_BRIEF:_ Every line from the one holding "In trial 1, binder" to the end of the entries should be repeated exactly, with the pictures left out.

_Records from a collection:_
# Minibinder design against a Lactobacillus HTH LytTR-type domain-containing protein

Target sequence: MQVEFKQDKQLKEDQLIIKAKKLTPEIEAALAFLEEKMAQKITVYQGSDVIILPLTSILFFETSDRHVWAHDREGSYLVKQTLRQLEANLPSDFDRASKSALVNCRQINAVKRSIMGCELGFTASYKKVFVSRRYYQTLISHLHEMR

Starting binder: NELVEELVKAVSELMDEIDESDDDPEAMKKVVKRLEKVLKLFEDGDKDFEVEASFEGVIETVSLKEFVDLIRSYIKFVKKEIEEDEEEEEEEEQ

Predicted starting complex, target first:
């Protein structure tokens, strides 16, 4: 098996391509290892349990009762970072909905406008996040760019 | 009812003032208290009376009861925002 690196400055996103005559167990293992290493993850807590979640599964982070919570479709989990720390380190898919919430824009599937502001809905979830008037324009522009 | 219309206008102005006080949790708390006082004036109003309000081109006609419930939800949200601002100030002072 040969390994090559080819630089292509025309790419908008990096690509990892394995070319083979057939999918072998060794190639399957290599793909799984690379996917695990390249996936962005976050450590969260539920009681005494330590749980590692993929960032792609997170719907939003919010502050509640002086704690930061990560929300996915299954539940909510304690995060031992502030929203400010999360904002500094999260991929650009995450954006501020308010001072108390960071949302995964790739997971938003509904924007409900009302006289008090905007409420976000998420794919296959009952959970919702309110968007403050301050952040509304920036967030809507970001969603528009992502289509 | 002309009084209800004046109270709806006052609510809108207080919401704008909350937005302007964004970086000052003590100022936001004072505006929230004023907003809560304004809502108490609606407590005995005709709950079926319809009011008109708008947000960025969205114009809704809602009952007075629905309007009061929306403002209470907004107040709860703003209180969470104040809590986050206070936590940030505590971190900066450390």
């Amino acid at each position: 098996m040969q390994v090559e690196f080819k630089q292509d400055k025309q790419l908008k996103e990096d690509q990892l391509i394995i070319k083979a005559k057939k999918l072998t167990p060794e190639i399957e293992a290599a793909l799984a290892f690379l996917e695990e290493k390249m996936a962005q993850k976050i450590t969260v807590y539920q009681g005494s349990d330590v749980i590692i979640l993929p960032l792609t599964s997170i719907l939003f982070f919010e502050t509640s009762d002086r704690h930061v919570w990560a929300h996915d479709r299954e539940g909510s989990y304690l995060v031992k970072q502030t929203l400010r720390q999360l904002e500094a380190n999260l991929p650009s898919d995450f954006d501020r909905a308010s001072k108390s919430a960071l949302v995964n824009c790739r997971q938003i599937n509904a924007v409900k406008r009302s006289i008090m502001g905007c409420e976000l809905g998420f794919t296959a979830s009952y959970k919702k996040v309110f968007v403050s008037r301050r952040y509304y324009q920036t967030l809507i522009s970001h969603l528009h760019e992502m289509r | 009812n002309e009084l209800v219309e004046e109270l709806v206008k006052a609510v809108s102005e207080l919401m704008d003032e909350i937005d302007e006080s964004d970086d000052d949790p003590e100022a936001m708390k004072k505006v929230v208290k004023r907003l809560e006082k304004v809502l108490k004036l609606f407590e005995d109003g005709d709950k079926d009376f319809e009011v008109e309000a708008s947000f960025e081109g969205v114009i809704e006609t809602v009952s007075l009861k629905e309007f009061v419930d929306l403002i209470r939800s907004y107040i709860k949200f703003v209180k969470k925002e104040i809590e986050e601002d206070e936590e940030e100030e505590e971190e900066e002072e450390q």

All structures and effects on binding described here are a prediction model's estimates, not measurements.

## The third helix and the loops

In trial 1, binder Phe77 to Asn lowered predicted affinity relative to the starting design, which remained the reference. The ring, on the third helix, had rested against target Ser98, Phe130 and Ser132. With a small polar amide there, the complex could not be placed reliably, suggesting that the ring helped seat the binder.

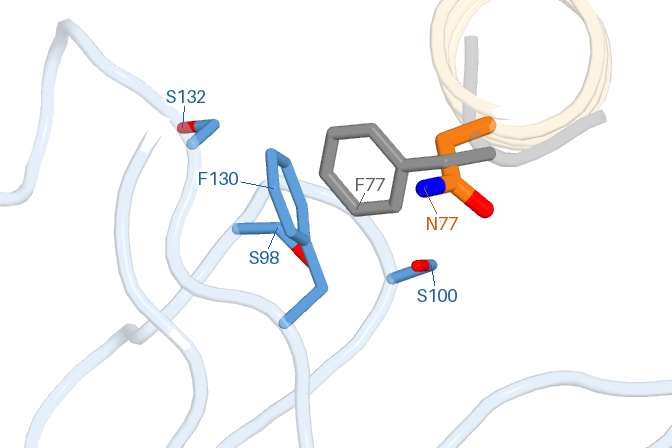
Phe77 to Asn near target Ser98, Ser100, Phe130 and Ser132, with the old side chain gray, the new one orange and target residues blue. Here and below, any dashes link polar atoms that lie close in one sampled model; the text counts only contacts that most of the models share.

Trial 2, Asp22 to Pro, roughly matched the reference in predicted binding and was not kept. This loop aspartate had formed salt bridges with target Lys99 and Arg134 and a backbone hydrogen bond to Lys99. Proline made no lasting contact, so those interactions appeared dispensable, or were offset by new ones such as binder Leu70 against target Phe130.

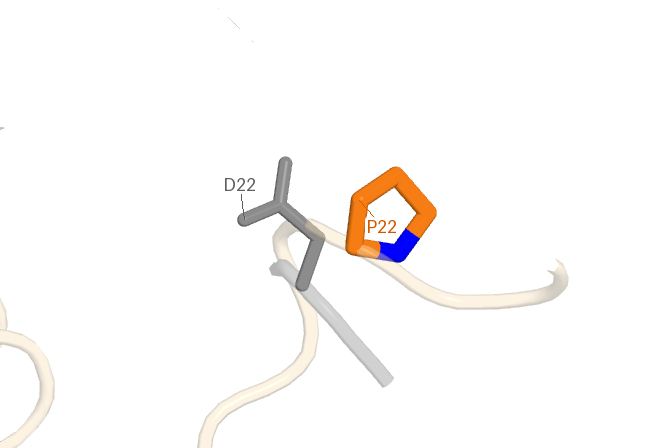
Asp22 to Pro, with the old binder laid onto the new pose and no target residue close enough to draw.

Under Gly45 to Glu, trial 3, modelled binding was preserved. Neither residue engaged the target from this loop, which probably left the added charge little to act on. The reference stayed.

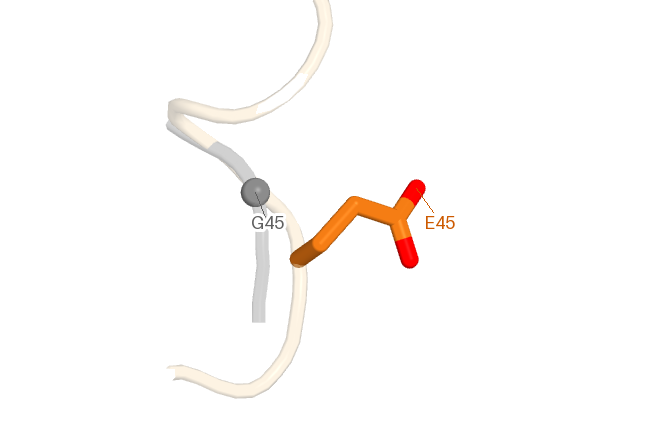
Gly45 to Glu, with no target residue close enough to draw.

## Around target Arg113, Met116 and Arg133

_RESULT OF THE TASK:_
In trial 1, binder Phe77 to Asn lowered predicted affinity relative to the starting design, which remained the reference. The ring, on the third helix, had rested against target Ser98, Phe130 and Ser132. With a small polar amide there, the complex could not be placed reliably, suggesting that the ring helped seat the binder.

Phe77 to Asn near target Ser98, Ser100, Phe130 and Ser132, with the old side chain gray, the new one orange and target residues blue. Here and below, any dashes link polar atoms that lie close in one sampled model; the text counts only contacts that most of the models share.

Trial 2, Asp22 to Pro, roughly matched the reference in predicted binding and was not kept. This loop aspartate had formed salt bridges with target Lys99 and Arg134 and a backbone hydrogen bond to Lys99. Proline made no lasting contact, so those interactions appeared dispensable, or were offset by new ones such as binder Leu70 against target Phe130.

Asp22 to Pro, with the old binder laid onto the new pose and no target residue close enough to draw.

Under Gly45 to Glu, trial 3, modelled binding was preserved. Neither residue engaged the target from this loop, which probably left the added charge little to act on. The reference stayed.

Gly45 to Glu, with no target residue close enough to draw.

## Around target Arg113, Met116 and Arg133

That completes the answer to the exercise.